**Problem description:** Look below for the line containing "Starting nanobody, numbered"; from there through the line containing "structure tokens, strides", both lines included, please set down each line exactly and nothing else.

Data under study section start

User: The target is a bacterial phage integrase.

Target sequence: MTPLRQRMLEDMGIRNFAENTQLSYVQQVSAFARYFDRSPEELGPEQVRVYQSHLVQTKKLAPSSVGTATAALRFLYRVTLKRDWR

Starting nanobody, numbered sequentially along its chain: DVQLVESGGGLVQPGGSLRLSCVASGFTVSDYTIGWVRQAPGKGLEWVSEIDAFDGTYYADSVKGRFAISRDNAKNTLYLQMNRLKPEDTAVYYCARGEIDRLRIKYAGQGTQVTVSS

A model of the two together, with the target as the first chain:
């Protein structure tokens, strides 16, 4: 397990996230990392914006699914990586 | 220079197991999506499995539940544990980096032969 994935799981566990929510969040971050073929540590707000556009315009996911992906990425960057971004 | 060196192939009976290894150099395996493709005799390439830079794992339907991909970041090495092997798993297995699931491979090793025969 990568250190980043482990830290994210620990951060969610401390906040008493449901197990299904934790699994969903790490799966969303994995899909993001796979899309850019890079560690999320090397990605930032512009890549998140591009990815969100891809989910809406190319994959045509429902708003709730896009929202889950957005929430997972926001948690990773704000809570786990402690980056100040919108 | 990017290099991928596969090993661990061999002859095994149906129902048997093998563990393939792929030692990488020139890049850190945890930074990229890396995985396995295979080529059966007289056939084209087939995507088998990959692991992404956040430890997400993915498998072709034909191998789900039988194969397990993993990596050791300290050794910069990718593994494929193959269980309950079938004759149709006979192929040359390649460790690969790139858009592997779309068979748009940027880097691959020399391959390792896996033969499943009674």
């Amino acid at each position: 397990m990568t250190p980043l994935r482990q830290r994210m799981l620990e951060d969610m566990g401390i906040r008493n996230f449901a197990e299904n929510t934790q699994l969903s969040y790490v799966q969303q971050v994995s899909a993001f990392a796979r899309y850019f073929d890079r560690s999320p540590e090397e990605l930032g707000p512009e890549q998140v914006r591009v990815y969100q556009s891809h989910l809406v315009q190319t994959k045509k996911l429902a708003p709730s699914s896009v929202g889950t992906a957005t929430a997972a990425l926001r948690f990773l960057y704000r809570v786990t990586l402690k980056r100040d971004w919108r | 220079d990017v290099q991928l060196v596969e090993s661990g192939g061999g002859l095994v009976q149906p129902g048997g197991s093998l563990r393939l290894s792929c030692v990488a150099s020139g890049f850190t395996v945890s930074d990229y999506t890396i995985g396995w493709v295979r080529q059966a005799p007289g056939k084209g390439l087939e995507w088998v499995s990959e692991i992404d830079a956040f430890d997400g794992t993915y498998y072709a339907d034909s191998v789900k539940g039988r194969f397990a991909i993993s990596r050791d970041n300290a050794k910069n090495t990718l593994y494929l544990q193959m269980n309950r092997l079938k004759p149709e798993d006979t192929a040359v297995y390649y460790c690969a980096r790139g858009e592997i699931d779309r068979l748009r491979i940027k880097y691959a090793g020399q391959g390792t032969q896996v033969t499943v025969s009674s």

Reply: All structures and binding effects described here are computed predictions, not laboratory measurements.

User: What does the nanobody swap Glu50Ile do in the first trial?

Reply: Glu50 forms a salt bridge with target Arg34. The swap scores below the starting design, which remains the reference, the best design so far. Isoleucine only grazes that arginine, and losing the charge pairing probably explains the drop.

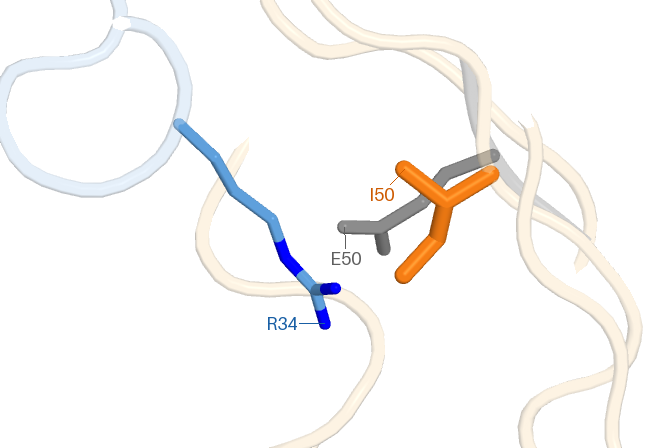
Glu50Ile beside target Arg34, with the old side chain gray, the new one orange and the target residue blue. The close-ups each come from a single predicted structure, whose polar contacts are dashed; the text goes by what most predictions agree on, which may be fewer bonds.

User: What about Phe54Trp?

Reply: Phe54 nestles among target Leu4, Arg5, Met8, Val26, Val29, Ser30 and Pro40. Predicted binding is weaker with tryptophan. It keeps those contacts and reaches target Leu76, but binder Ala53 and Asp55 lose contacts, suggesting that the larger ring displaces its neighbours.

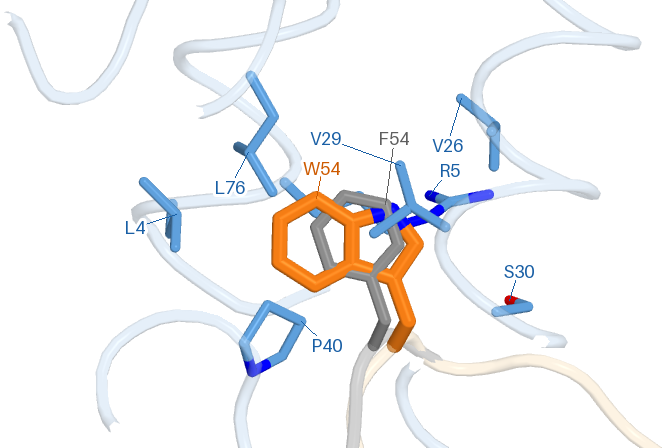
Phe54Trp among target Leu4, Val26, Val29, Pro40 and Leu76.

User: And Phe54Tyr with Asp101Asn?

Data under study section end

**Solution to this exercise:**
Starting nanobody, numbered sequentially along its chain: DVQLVESGGGLVQPGGSLRLSCVASGFTVSDYTIGWVRQAPGKGLEWVSEIDAFDGTYYADSVKGRFAISRDNAKNTLYLQMNRLKPEDTAVYYCARGEIDRLRIKYAGQGTQVTVSS

A model of the two together, with the target as the first chain:
């Protein structure tokens, strides 16, 4: 397990996230990392914006699914990586 | 220079197991999506499995539940544990980096032969 994935799981566990929510969040971050073929540590707000556009315009996911992906990425960057971004 | 060196192939009976290894150099395996493709005799390439830079794992339907991909970041090495092997798993297995699931491979090793025969 990568250190980043482990830290994210620990951060969610401390906040008493449901197990299904934790699994969903790490799966969303994995899909993001796979899309850019890079560690999320090397990605930032512009890549998140591009990815969100891809989910809406190319994959045509429902708003709730896009929202889950957005929430997972926001948690990773704000809570786990402690980056100040919108 | 990017290099991928596969090993661990061999002859095994149906129902048997093998563990393939792929030692990488020139890049850190945890930074990229890396995985396995295979080529059966007289056939084209087939995507088998990959692991992404956040430890997400993915498998072709034909191998789900039988194969397990993993990596050791300290050794910069990718593994494929193959269980309950079938004759149709006979192929040359390649460790690969790139858009592997779309068979748009940027880097691959020399391959390792896996033969499943009674």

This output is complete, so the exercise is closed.